The three authors summarize their guiding principle in a single sentence: "To provide a high quality of life for all, there must be fewer people."

As first reported by FrontPage Magazine, Holdren and his co-authors spend a portion of the book discussing possible government programs that could be used to lower birth rates.

Those plans include forcing single women to abort their babies or put them up for adoption; implanting sterilizing capsules in people when they reach puberty; and spiking water reserves and staple foods with a chemical that would make people sterile.

To help achieve those goals, they formulate a "world government scheme" they call the Planetary Regime, which would administer the world's resources and human growth, and they discuss the development of an "armed international organization, a global analogue of a police force" to which nations would surrender part of their sovereignty.



Posted by: Lumpy Elmoluck5091   2009-07-22 11:11  

#3  The plague drastically reduced the numbers of people who were workers and producing the wealth.
We don't have these...yet. Modern medicine and modern agriculture have held them off.

Wait till health care is rationed and the borders controlled, reducing illegal immigration.
Posted by: Lumpy Elmoluck5091   2009-07-22 10:45  

#2  This distinction between the noble classes and the peasants still exists, and is what I call the "Old Europe disease".

Its basis goes way back to the time of the Romans and Roman law. This remained the legal system of the rather ineffectual Holy Roman Empire until its reformation by Bonaparte as the Napoleonic law.
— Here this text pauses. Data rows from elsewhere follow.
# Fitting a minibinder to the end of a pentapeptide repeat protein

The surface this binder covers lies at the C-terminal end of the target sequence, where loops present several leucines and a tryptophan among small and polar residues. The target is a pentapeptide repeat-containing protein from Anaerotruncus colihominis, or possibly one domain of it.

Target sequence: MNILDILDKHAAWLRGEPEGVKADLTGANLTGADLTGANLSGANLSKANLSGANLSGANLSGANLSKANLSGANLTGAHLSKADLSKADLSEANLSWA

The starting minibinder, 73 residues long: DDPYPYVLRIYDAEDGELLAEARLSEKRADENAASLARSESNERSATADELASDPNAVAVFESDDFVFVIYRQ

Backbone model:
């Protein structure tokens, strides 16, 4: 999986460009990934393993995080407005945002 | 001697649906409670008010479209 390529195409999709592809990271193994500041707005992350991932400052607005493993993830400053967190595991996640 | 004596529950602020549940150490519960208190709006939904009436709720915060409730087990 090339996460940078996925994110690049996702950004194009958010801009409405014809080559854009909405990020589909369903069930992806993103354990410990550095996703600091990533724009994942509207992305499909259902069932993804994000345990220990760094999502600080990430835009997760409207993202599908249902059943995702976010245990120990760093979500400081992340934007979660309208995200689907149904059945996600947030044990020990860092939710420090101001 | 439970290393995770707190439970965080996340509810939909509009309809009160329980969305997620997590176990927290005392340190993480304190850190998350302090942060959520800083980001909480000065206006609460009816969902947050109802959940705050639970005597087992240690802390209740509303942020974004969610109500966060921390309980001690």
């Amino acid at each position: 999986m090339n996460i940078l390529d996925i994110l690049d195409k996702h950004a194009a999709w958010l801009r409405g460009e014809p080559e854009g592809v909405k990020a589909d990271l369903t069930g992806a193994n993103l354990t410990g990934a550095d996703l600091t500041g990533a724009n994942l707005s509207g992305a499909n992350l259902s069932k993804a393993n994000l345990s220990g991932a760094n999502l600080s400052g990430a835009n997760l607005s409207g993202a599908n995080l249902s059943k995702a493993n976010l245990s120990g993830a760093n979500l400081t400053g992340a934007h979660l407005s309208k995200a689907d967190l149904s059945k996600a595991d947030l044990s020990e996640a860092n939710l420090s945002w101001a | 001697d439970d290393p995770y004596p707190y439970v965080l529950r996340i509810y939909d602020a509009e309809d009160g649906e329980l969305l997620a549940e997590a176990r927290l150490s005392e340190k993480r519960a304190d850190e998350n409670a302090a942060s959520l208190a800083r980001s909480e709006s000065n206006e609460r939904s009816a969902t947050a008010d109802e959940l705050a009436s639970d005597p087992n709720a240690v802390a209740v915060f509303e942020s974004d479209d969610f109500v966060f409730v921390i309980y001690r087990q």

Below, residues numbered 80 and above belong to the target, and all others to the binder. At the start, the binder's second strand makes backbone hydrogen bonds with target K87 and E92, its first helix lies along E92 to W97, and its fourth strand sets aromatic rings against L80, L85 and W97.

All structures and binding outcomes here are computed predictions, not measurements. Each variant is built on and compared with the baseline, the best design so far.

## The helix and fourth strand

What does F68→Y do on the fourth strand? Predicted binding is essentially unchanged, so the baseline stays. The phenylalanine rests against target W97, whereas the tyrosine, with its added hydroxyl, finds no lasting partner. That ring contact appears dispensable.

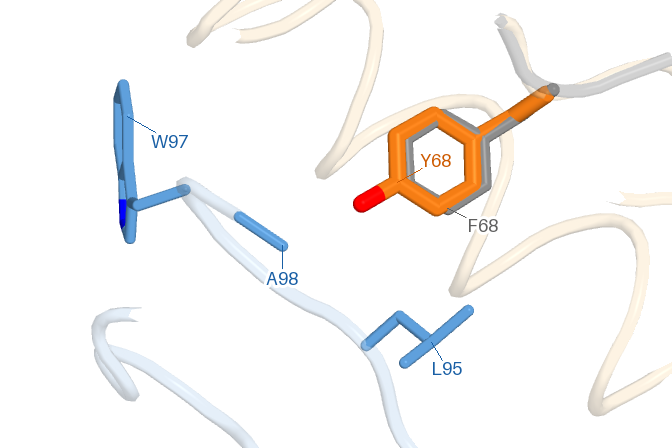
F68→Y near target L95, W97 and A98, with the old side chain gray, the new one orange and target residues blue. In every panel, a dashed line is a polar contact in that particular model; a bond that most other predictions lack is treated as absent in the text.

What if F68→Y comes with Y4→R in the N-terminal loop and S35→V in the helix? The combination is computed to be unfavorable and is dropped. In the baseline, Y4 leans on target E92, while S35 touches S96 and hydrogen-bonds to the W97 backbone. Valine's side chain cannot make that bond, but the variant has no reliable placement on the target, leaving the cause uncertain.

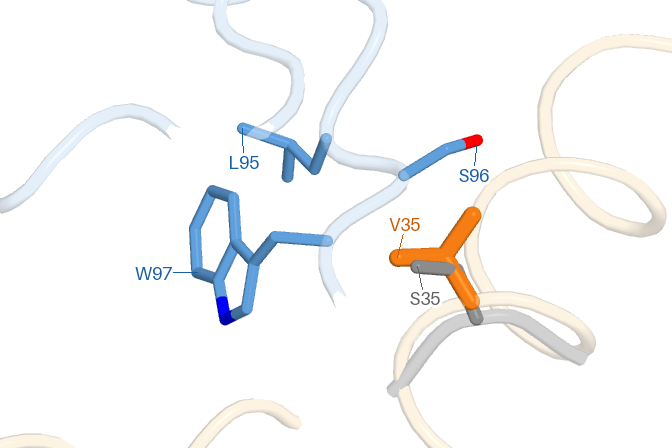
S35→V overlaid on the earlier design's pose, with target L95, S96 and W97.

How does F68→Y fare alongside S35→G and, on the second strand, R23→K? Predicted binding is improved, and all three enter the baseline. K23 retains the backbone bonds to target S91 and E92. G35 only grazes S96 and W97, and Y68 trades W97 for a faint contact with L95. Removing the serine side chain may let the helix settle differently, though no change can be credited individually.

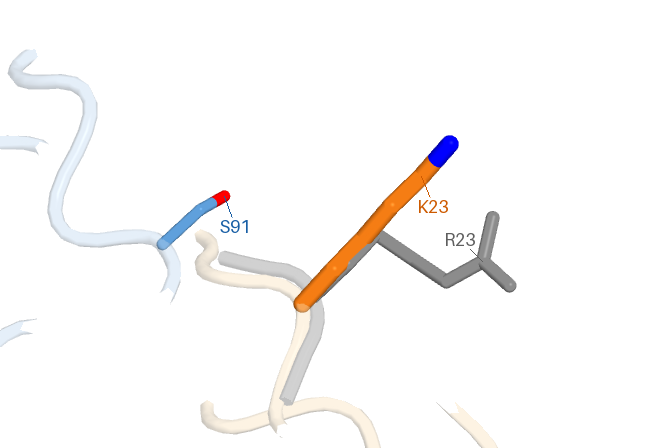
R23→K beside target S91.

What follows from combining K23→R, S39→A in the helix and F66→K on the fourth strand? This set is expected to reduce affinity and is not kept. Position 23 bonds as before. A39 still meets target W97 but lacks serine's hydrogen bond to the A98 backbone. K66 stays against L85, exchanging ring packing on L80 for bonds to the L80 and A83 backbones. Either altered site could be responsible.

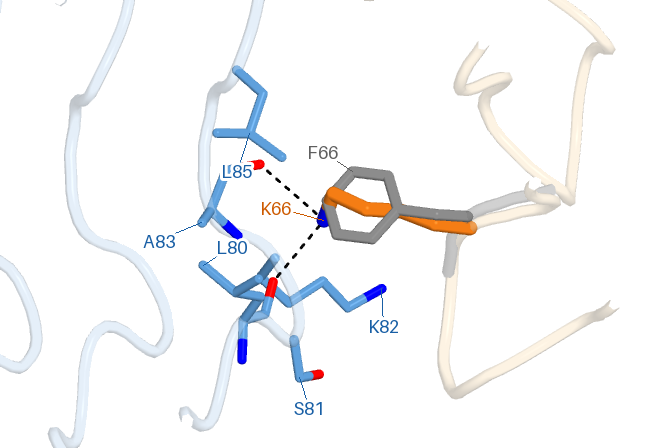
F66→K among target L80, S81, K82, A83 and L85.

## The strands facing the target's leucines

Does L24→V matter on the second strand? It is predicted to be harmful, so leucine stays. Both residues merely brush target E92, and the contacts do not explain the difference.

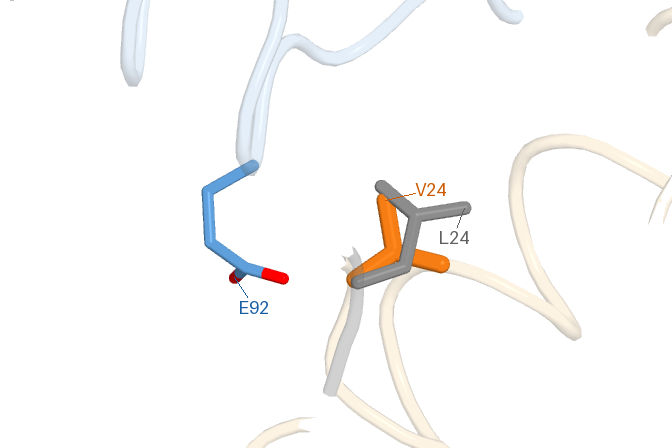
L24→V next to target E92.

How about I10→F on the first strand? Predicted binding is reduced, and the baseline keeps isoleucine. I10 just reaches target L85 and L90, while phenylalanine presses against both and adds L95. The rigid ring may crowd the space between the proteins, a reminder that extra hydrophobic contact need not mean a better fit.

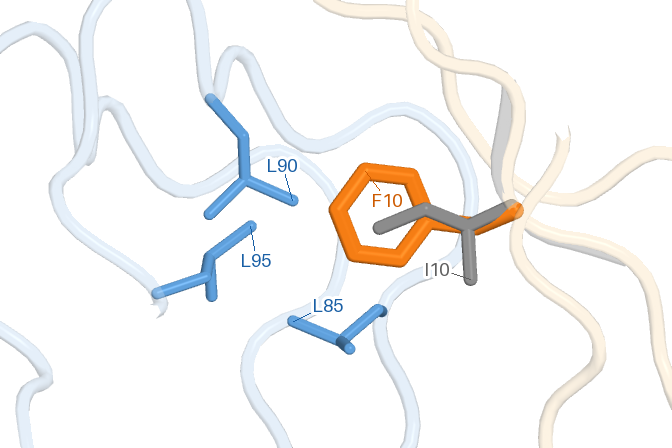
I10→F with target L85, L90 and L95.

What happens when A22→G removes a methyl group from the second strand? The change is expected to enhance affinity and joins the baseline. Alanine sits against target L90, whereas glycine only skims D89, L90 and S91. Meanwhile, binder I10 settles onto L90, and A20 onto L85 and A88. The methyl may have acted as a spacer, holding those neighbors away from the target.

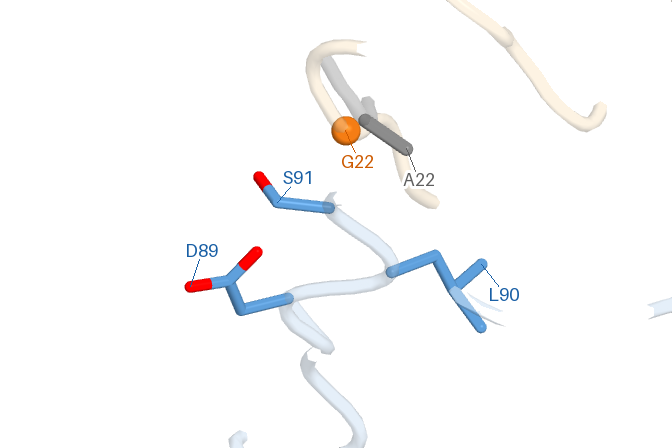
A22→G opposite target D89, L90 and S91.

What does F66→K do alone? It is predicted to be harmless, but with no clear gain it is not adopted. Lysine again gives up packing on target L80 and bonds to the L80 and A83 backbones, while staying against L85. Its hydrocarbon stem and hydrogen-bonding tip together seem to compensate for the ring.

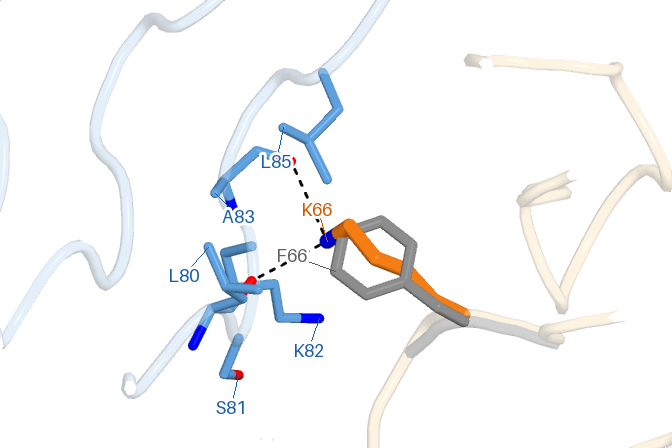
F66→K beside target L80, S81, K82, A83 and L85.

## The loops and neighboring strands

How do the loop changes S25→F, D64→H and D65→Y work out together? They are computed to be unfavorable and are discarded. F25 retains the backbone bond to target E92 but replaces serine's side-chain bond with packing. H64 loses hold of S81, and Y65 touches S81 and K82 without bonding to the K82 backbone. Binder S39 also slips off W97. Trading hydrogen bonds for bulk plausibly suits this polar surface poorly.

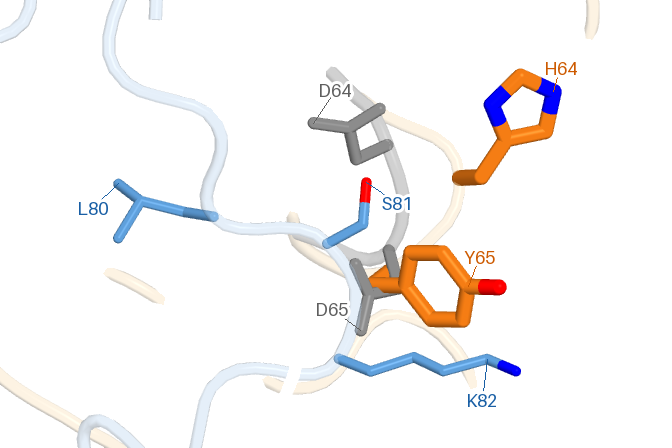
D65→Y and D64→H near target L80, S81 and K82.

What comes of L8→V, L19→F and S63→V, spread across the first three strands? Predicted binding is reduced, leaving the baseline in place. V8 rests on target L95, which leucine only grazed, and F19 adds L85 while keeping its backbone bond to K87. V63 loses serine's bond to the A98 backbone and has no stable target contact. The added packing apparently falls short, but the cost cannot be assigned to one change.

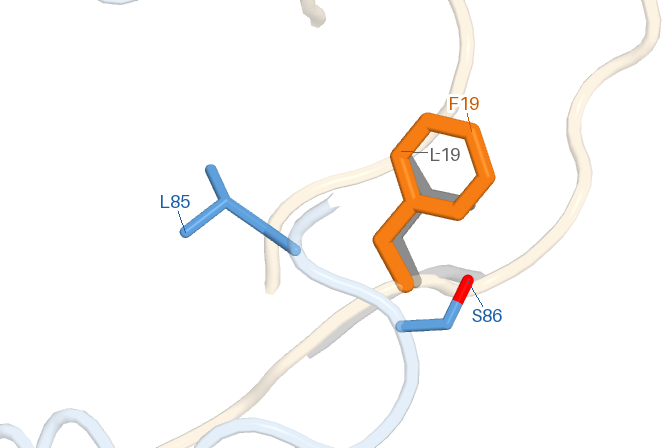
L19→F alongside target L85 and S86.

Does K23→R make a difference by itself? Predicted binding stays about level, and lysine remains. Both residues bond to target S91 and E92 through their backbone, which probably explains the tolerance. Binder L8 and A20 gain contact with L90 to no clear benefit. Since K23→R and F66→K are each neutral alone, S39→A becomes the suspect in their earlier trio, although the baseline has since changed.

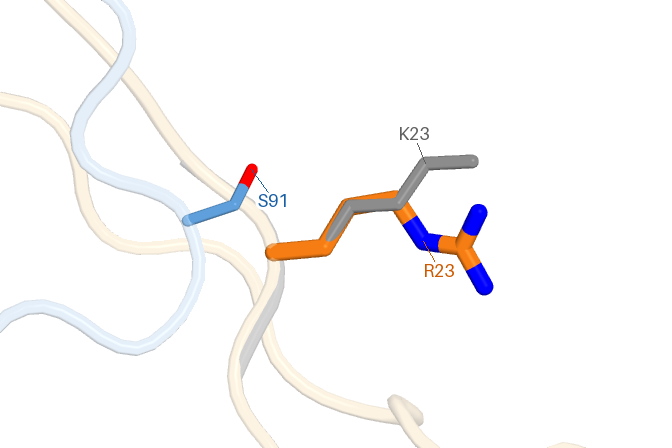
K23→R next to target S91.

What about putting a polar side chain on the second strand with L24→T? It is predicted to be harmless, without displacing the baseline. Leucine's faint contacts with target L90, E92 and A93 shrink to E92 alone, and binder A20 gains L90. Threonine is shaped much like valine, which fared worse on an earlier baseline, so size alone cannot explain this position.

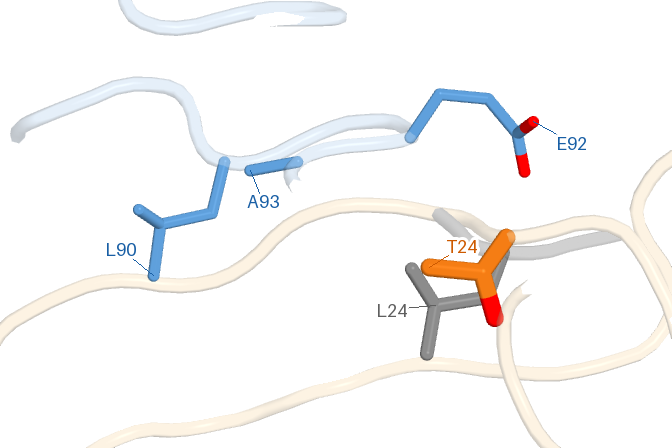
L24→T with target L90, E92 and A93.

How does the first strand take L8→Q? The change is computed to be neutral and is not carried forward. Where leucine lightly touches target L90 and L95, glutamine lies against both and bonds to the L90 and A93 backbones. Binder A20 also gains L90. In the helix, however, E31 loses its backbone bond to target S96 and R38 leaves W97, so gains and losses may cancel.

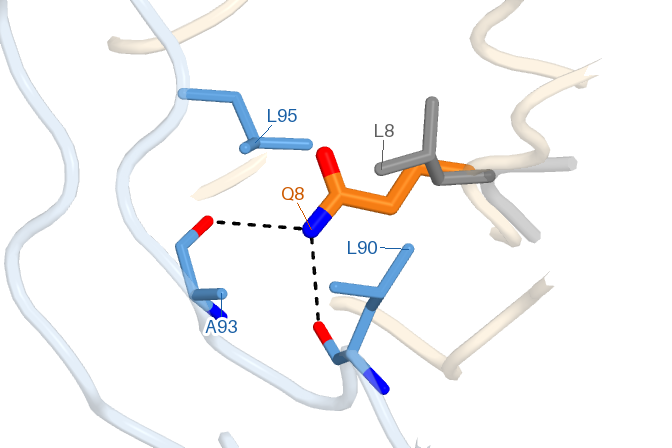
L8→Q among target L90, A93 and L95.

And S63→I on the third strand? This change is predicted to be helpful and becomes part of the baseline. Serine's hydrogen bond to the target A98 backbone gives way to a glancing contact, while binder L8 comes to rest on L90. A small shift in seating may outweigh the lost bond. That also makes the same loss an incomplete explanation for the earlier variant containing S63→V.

Today it dominates international law as the French Code Civil.

During the colonial period, it also migrated to central and South America and the French dominated colonies, and is today responsible for most of their endless political problems, with the wealthy upper classes and the peasantry, punctuated by the lowest order of communist rejection of that structure.

It is night and day with the Common law, whose roots began with the Germanic tribes, and migrated to England and thence to America. It is inherently far more egalitarian, and at least tries to provide the same rules for the wealthy and the poor.

However, they are right that the self-appointed American "elites" admire and want to embrace the Code Civil, and openly despise the American Common law based legal code.

They, like their European counterparts, cannot enjoy their champagne and caviar, unless they can look out the windows of whatever palace, and see it surrounded by starving and hateful peasants.

This is why major international economic conferences are held in cities where unruly mobs fighting police are guaranteed, instead of in isolated castles out in the hinterland. It is also where "Eurotrash" tourist destinations are fenced enclaves surrounded by literally starving people, like Acapulco.

And it is why bandits like Chavez, who are supposedly populists, become dictators and think themselves nobility as soon as they can. Old Europe disease.
Posted by: Anonymoose   2009-07-22 10:13  

#1  Just for one comment, The Black Plague was said to have killed so many people in Europe, about a third, that the remaining folks had more land to use--which was prepared--and could command higher wages.
So maybe you should rethink this.
Peasant revolts were, afaik, a matter of sheer desperation but localized, since the circumstances varied locally, and communications were limited.
Still, an old bit of doggerel:
"When Adam dolve and Eve span,
Who was then a gentleman?"
The folks who recited that had something in mind.